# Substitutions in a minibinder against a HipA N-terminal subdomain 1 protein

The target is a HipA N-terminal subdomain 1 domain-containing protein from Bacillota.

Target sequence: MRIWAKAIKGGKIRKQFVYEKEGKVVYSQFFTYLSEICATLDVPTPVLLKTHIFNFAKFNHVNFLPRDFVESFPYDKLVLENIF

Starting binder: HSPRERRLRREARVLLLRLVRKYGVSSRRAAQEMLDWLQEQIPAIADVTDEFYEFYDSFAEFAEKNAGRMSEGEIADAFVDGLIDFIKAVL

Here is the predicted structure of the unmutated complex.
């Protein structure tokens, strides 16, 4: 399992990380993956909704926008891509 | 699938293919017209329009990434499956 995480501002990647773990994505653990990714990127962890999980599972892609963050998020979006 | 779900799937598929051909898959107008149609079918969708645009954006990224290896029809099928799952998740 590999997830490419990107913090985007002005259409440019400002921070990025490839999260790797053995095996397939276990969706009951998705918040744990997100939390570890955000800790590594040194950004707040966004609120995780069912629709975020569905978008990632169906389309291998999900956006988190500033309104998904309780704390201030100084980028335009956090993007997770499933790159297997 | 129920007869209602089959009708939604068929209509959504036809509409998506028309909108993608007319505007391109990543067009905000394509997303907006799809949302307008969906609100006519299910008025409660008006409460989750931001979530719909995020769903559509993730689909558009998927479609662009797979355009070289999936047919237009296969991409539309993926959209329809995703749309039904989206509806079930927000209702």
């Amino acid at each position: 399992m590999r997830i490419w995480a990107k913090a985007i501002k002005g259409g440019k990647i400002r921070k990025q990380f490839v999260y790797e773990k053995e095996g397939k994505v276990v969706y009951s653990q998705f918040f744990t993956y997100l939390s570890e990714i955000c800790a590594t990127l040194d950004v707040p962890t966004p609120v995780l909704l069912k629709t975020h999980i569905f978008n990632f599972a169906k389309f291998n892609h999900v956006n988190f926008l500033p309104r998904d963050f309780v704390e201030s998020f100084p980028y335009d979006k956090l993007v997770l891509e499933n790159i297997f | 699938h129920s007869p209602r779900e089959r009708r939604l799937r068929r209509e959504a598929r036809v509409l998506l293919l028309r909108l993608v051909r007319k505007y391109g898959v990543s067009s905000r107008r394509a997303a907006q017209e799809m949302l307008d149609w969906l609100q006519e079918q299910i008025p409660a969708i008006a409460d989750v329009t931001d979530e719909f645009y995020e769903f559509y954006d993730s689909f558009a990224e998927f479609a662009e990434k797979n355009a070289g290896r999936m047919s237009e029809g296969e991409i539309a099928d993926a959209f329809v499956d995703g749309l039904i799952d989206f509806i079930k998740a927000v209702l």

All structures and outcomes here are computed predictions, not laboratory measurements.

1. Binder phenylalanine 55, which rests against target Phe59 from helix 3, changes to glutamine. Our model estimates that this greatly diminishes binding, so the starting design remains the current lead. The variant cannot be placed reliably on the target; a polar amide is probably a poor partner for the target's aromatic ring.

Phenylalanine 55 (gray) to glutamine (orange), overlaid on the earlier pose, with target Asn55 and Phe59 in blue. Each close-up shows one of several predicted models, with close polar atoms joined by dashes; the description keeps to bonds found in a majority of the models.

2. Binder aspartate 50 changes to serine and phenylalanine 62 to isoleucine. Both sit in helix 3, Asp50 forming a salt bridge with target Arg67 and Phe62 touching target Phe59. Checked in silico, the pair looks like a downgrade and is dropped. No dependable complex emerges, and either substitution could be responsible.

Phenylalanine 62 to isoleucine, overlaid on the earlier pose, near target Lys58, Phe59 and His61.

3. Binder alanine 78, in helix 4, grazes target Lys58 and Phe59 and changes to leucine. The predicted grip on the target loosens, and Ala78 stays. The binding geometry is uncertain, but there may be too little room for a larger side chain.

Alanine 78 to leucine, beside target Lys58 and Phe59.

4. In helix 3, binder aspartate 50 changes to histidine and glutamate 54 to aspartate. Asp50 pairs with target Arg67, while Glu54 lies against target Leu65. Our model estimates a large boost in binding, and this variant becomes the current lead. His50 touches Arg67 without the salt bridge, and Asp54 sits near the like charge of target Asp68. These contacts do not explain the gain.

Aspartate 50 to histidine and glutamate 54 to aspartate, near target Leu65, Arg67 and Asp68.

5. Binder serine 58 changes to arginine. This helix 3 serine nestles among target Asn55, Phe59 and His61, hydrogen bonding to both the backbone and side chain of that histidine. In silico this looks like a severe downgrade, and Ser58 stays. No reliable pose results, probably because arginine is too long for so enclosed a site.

**AIM OF THE EXERCISE:** How many of the lines in the material hold the word "HipA"? Give that number alone.

**RESULT OF THIS TASK:** 2